Blessed to be supported by people who care.....join us.

Our Partners

Kids' Tusk Force UK is blessed to be supported by individuals who are passionate about Africa and its wildlife and habitat......most of whom have lived and breathed the great Continent whilst experiencing both the beauty and plight of these majestic creatures.....Elephants.....the giants of the African plains.


"We at the Sheldrick Wildlife Trust are thrilled to have the fantastic and committed support of Kids’ Tusk Force UK in helping to raise awareness of the threats facing elephants. The future of elephants is in our hands and only by working with the younger generation can we inspire a better future, for wildlife and humans. Please consider becoming part of this brilliant initiative and help ensure we can be there for every orphaned baby elephant in need."

Sheldrick Wildlife Trust

 


"Two Million Tusks is hugely supportive of the wonderful initiative - Kids’ Tusk Force UK. It's vitally important children are introduced to and become involved in the environment and wildlife from a very young age.

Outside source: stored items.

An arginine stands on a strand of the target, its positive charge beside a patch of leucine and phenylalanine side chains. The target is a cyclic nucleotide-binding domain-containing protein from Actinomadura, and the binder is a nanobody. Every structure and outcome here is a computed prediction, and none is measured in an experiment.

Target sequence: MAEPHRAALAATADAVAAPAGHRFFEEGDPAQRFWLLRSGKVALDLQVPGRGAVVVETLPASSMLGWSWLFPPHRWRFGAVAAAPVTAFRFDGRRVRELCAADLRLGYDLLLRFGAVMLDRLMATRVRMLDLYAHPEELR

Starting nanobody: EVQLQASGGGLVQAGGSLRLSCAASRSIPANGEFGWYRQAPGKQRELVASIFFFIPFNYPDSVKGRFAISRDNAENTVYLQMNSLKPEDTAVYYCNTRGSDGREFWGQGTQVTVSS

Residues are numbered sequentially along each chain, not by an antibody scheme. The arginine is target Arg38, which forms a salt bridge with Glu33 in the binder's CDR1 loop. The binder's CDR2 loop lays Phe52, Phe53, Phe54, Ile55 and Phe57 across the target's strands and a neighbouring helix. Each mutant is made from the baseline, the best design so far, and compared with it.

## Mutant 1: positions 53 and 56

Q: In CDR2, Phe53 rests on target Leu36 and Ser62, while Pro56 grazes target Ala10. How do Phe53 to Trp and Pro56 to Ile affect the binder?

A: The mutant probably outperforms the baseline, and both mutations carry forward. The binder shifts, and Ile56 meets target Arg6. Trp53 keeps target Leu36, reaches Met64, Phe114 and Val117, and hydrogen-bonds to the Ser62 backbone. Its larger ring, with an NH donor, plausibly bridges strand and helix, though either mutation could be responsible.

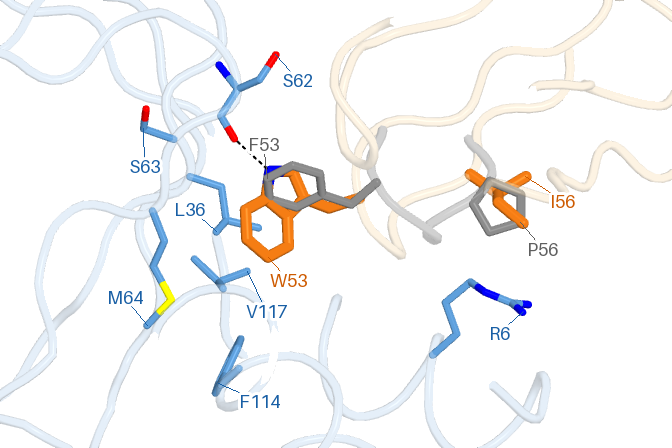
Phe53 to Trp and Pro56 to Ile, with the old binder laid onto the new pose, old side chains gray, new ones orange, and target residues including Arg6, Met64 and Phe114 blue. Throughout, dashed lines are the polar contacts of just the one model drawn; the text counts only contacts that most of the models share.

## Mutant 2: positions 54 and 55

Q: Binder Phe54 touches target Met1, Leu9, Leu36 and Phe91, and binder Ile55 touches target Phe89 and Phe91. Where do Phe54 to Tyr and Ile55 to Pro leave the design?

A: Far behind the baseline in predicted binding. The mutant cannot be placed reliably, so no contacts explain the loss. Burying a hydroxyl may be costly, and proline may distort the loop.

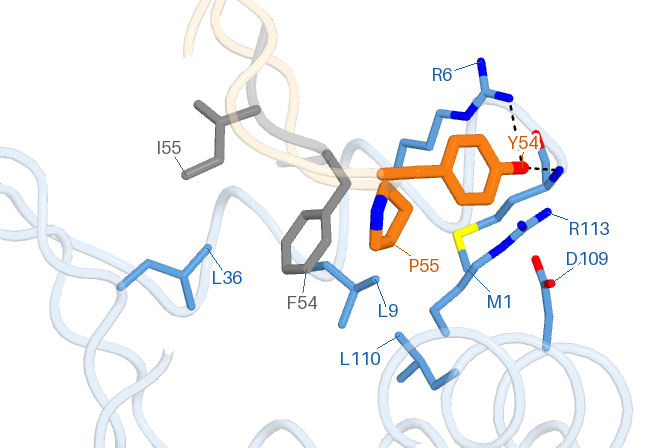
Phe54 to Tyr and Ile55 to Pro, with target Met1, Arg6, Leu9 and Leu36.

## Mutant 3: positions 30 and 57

If they feel part of nature, they are far more likely to want to preserve and save it for the future. Elephants are an endangered keystone species in a desperate fight for survival, because of continued poaching for their ivory. They are such an iconic majestic animal, which every child can relate to. It is inspiring to see schoolchildren with such motivation helping raise funds for young orphaned elephants at the Sheldrick Wildlife Trust in Kenya.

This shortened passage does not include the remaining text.